30 Thirdly, the absence of evidence from Bendigo Bank on the application to reopen is not, to my mind, a significant matter. Senior counsel informed the Court, frankly, that he accepted responsibility for what had occurred. The circumstances to which he referred are matters which were self-evidently within his knowledge and were consistent with the course of the hearing on 24 February. There is no reason why the Court should not accept senior counsel's explanation. Counsel for Mr and Mrs Mouglalis did not contend to the contrary, even though maintaining the submission that the Court did not have evidence in support of the application to reopen. As I pointed out during the hearing, it should go without saying that the Court can proceed on the basis that senior counsel would not knowingly mislead the Court.
31 I agree with counsel for Mr and Mrs Mouglalis that the manner in which the solicitors for Bendigo Bank went about seeking the reopening was irregular.
32 A party is not entitled as of right to provide supplementary submissions once judgment has been reserved. At best, a party may seek leave to do so (which Bendigo Bank's solicitors did in this case) but any such application should be made only after the attitude of the other parties has been sought and obtained. The decision of the Court of Appeal in New South Wales in Bale v Mills [2011] NSWCA 226; (2011) 81 NSWLR 498 contains a convenient statement of the relevant principle:
[57] … It is useful, however, to remind the parties (and through the publication of these reasons the profession and public generally) of the correct position that has been stated, over and over again, by the courts. The High Court, intermediate courts of appeal and other courts have deprecated in strong terms the filing of material after an appeal without, or outside, any leave given: … .
[58] Notwithstanding these clear statements the practice still occurs. That the practice still occurs notwithstanding the regular statements of the courts that it should not is no reason not to continue to state clearly to the profession and the public the correct position.
[59] Not only have the parties and their legal representatives no right (whether they agree among themselves to do it or not) to place before the court without prior leave further material after an appeal has been heard, it is wrong. It undermines and derogates from the principle of the open administration of justice. The practice is not legitimated by sending the material and in that material seeking leave. The proper course (unless prior leave, statute or court rule permits otherwise) is for the proceedings to be relisted so that an application to enlarge the record can be made and determined in open court: … .

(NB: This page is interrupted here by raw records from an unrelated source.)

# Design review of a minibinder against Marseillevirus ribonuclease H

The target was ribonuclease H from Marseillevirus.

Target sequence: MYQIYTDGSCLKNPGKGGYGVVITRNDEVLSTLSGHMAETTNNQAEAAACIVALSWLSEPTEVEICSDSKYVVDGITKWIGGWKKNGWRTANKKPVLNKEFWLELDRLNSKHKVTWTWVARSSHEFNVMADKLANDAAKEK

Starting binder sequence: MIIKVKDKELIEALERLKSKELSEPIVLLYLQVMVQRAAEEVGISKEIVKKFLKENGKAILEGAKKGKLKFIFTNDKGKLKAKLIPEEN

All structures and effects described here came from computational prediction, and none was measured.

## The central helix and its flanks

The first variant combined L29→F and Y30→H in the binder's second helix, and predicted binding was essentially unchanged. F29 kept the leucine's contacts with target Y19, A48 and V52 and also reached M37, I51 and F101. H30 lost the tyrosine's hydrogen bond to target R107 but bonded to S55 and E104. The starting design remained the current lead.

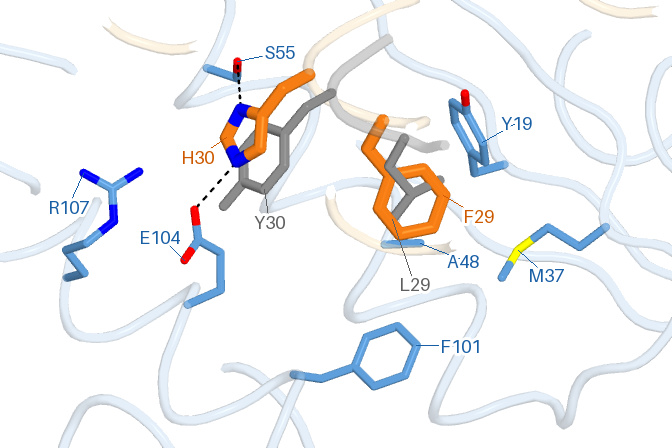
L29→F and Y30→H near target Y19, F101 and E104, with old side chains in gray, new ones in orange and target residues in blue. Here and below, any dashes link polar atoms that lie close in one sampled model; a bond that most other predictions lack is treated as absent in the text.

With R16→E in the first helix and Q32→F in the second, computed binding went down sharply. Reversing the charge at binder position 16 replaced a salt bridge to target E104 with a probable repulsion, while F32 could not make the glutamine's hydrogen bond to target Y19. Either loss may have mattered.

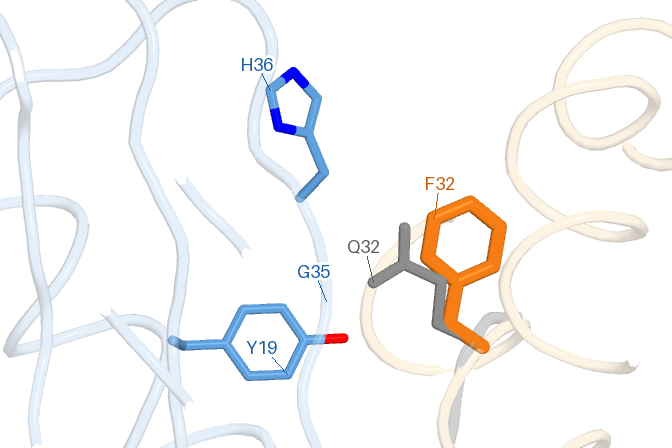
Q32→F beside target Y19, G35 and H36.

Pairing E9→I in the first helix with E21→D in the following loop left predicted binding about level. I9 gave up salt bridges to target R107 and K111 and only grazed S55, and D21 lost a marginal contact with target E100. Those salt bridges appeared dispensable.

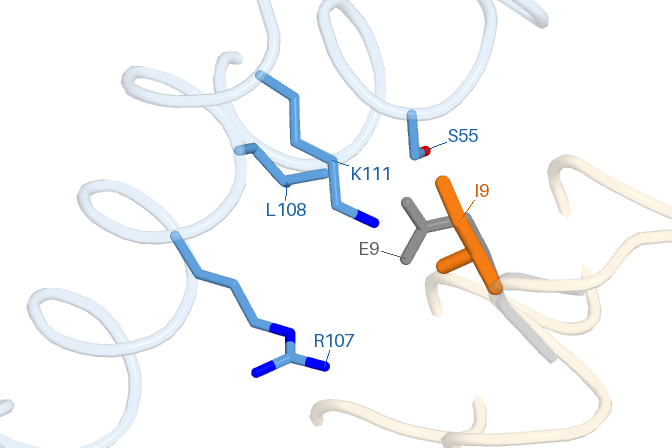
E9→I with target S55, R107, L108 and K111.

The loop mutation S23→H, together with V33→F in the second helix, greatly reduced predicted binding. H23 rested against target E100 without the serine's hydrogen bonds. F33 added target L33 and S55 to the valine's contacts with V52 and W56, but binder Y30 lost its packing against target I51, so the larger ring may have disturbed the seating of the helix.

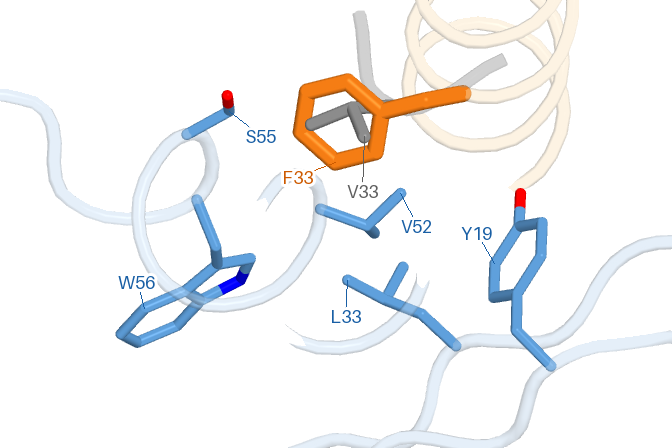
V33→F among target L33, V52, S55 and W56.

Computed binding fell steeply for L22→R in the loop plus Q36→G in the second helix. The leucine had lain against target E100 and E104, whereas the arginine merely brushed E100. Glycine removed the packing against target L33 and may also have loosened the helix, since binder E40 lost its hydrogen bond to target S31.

[60] The appeal is not an occasion merely for a discussion of the issues so that the parties can go away to marshall and develop their ideas further, bearing in mind the discussion with the court. It is the time and place when and where argument, and sometimes decision, occurs. Once the appeal is reserved, the parties' rights to argument and to be heard have been exhausted.
[61] The consequence of this is not only that sending submissions to the court is wrong, but also the court may (and generally will) ignore what has been sent.
(Citations omitted)
33 However, this is not a case in which Bendigo Bank seeks to rely upon a supplementary written submission. The Court has held a further hearing and both parties have had the opportunity to address the matters in open court.
34 Counsel for Mr and Mrs Mouglalis did not suggest that, if a reopening was allowed, they would suffer any prejudice over and above that which could be cured by an order for costs.
35 For these reasons, I grant Bendigo Bank leave to reopen the matter for the purpose of making further submissions and now turn to the substantive matters agitated by the parties on the reopening.